> **MATERIAL SHOWN**

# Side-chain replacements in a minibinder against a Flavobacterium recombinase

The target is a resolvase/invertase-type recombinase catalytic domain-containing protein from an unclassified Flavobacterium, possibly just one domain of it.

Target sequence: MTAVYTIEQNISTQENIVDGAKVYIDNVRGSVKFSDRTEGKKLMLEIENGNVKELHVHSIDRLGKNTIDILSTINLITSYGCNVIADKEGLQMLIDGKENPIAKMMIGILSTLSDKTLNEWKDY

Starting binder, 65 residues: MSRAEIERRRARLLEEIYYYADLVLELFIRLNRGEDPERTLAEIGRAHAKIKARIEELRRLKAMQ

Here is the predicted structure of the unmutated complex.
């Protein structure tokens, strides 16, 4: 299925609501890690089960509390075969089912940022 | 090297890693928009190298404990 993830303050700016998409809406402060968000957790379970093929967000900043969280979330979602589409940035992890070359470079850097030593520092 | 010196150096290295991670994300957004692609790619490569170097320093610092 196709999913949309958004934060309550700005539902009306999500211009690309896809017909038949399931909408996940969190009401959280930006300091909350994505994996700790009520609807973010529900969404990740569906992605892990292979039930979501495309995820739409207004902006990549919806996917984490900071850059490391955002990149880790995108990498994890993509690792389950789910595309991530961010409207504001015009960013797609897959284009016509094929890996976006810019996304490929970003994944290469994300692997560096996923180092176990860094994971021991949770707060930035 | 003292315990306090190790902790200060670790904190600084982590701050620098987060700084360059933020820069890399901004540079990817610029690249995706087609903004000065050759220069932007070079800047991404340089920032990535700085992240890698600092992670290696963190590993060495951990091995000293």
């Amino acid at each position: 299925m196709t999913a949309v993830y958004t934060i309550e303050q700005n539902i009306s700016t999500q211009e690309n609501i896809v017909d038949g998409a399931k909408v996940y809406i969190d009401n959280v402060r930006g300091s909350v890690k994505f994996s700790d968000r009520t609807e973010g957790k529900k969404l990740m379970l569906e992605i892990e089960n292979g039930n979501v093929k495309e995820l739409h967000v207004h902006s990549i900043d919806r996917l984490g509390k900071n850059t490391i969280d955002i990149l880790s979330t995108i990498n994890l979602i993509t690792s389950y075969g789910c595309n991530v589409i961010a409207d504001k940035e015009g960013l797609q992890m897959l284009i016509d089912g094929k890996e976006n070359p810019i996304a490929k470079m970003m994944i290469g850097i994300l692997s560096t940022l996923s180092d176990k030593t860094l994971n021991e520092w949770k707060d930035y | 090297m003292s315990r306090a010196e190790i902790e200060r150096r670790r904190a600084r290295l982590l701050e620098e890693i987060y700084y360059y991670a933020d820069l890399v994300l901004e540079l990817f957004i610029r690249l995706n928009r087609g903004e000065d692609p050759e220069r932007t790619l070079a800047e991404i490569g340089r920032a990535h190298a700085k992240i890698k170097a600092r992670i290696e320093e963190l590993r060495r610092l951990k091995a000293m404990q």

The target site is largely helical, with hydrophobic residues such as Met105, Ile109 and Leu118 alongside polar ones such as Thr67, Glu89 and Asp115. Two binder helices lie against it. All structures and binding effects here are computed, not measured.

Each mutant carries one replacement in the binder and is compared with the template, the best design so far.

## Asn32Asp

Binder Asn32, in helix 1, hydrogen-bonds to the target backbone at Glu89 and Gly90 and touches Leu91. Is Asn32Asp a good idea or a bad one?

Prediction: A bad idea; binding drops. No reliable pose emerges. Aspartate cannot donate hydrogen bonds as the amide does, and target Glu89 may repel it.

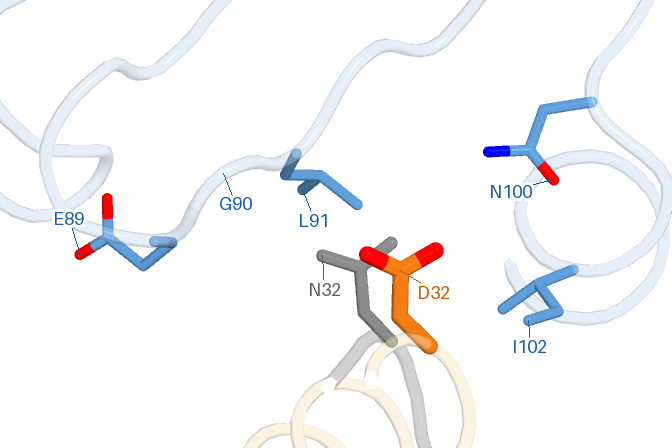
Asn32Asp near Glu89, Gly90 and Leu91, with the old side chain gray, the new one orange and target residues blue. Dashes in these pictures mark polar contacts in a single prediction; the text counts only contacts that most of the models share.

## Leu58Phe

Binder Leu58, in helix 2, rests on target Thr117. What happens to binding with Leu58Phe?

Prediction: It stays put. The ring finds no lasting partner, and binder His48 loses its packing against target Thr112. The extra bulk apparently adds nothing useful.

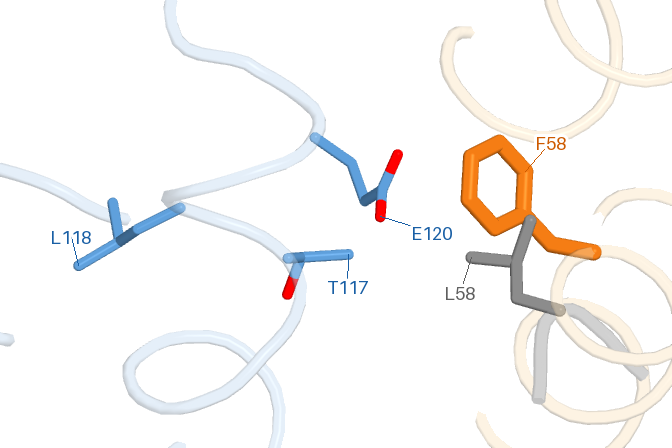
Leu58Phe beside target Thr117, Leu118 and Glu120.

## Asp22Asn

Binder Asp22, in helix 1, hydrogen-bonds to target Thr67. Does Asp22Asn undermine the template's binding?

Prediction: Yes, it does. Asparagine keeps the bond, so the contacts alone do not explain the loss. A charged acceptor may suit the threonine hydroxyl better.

> **TASK OBJECTIVE**
Each line from the start of the listing above through the line containing "Here is the" should be copied exactly, please, with no other lines added.

> **SOLUTION TO THIS EXERCISE**
# Side-chain replacements in a minibinder against a Flavobacterium recombinase

The target is a resolvase/invertase-type recombinase catalytic domain-containing protein from an unclassified Flavobacterium, possibly just one domain of it.

Target sequence: MTAVYTIEQNISTQENIVDGAKVYIDNVRGSVKFSDRTEGKKLMLEIENGNVKELHVHSIDRLGKNTIDILSTINLITSYGCNVIADKEGLQMLIDGKENPIAKMMIGILSTLSDKTLNEWKDY

Starting binder, 65 residues: MSRAEIERRRARLLEEIYYYADLVLELFIRLNRGEDPERTLAEIGRAHAKIKARIEELRRLKAMQ

Here is the predicted structure of the unmutated complex.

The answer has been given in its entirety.